31 Внутривидовая пластичность поведения, как известно, распространяется не только на «сообразительность» отдельных особей, но и на то, что можно отнести к эмоциональной сфере поведения и даже, условно говоря, к сфере «ценностных предпочтений» животного. Об этом свидетельствуют, в частности, результаты своеобразного «теста на гуманность», которому подвергли крыс в известном эксперименте, когда, получая пищу, животное должно было каждый раз нажимать на рычаг, замыкавший цепь и вызывавший электрошок у другого животного. Известна пропорция, в которой крысы разделились на «эгоистов», «понимавших» связь между этими событиями и все же пожиравших пищу, несмотря на жалобные вопли своих собратьев, и «альтруистов», предпочитавших в такой ситуации отказаться от пищи.

32 Характерно, что даже такой далекий от «чистой» философии, никак не склонный к «схоластическому теоретизированию» автор, как В.И. Ленин прекрасно понимал процессуальную природу науки. «Движение научного познания — вот суть», — утверждал он, делая отсюда вполне «логомахический» вывод: «Категории надо вывести (а не произвольно или механически взять) (не «рассказывая», не «уверяя», а доказывая), исходя из простейших основных» (Ленин В.И. Полное собрание сочинений. Т. 29. С. 79, 86).

33 См. подробнее: Момджян К.Х. Категории исторического материализма: системность, развитие. М., 1986. В этой монографии мы попытались рассмотреть предметное поле социальной философии методом восхождения от абстрактного к конкретному, представив его в качестве саморазвивающейся системы проблем, присущих в идеале любой рефлективной философской доктрине общества.

Мы стремились защитить метод восхождения от несправедливых упреков со стороны ученых, рассматривающих его как «слишком простой» способ решения проблем концептуальной систематизации науки, считающих, что для такого решения совершенно недостаточно найти «исходную категорию», «клеточку», указать на ряд философских принципов и основоположений, которым необходимо подчиняться при ее развертывании в систему, и таким, в общем, несложным способом подключиться к разработке фундаментальной теоретической проблемы» (Келле В.Ж., Ковалъзон М.Я. Важнейшие аспекты методологии социально-философского исследования // Вопросы философии. 1980. № 7. С. 117).

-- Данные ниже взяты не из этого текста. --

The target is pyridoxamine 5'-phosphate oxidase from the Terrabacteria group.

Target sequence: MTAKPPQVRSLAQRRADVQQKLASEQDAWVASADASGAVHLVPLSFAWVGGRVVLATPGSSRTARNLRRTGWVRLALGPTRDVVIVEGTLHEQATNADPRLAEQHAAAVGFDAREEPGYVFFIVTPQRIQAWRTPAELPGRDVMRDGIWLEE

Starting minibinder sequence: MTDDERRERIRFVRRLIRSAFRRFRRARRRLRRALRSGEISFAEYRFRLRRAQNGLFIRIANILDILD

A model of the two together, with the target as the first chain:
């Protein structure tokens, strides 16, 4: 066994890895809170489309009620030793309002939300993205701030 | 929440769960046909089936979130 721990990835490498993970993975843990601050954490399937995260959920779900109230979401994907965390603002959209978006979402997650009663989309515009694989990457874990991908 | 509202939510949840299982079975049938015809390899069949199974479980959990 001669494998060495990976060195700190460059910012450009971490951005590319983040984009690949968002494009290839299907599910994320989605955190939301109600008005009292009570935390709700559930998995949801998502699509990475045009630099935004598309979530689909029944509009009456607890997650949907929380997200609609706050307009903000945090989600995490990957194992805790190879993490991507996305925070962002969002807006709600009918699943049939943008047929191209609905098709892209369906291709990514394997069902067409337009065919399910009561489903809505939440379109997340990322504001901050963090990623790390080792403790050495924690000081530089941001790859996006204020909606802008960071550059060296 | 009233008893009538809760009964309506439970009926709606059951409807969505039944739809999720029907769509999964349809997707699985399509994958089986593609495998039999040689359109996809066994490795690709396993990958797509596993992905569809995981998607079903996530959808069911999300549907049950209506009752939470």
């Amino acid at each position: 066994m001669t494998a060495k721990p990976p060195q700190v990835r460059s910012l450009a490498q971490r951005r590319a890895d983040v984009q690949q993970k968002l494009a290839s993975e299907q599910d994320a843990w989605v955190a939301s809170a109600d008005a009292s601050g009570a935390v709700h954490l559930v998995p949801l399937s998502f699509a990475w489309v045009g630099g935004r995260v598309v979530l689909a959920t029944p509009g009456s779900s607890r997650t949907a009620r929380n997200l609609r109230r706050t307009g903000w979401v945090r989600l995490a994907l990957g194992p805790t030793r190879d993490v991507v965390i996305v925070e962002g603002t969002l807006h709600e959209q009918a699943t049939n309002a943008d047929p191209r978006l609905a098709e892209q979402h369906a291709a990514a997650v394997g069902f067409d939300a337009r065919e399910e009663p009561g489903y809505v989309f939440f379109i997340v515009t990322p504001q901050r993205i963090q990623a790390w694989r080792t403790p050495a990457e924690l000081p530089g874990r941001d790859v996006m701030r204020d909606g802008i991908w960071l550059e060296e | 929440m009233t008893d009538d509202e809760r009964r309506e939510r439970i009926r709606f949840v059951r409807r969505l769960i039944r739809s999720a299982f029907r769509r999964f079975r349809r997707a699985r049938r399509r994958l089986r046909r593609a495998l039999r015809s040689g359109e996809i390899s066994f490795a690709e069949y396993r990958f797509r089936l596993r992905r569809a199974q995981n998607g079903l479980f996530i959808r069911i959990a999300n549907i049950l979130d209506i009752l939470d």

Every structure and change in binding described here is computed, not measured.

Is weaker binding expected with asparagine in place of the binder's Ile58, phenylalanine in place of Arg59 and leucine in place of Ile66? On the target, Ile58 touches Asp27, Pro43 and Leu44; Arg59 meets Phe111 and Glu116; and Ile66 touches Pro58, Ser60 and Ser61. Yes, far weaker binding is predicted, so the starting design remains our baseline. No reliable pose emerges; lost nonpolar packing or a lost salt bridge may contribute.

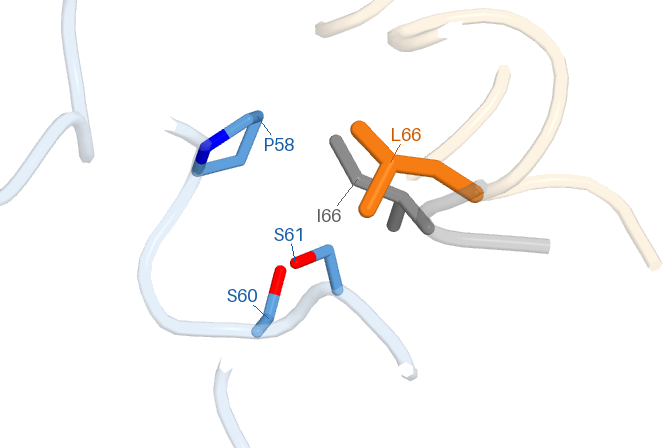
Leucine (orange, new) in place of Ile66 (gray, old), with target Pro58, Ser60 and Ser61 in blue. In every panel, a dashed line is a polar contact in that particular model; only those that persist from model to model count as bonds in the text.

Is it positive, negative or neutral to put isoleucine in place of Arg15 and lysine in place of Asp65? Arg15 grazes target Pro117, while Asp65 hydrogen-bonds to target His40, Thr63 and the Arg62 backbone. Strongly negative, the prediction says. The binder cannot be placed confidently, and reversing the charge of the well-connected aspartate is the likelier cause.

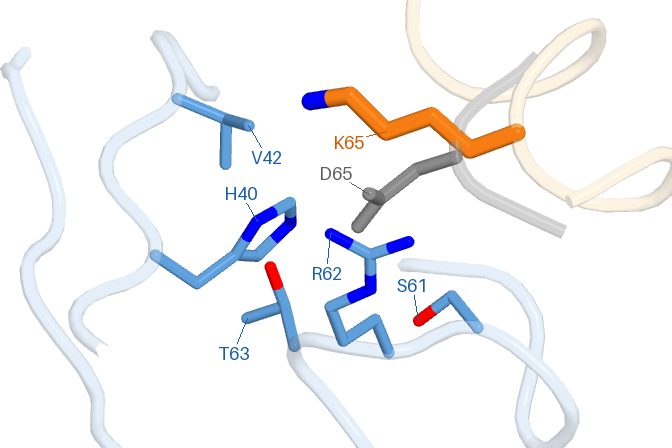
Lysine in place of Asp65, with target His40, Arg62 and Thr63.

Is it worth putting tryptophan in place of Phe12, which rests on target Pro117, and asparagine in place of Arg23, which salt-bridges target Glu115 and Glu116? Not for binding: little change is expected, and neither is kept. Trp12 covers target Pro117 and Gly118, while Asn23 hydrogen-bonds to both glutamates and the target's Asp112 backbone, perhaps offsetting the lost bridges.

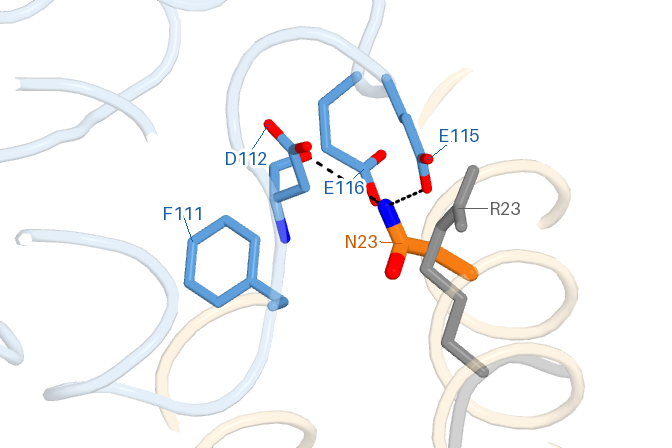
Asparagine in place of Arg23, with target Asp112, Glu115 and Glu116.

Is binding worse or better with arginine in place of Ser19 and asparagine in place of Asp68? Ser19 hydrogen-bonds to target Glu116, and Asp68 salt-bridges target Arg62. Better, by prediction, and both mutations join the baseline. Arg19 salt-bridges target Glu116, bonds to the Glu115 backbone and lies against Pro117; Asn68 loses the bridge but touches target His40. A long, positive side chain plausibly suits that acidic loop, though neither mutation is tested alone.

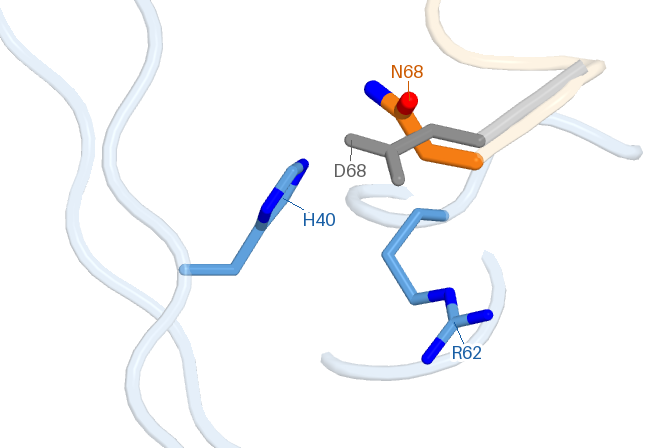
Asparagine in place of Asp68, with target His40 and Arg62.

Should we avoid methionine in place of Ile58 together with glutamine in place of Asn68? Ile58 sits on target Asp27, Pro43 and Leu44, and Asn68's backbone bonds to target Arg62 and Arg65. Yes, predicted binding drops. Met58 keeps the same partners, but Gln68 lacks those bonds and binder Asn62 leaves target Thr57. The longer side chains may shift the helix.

При таком подходе восхождение от абстрактного к конкретному нередко рассматривается как попытка «нанизать» все понятия социальной философии на одну нить, «выстроить их в одну шеренгу», представить как однопроектные определения, выводимые непосредственно одно из другого. Отсюда делается вывод, что метод восхождения представляет собой в лучшем случае один из частных, подчиненных приемов систематизации и рефлексивного изложения науки, «абсолютизация» которого «упрощает» природу социальной философии как многоаспектной и многоуровневой теории с отнюдь не «ниточной» логикой саморазвертывания понятийного содержания.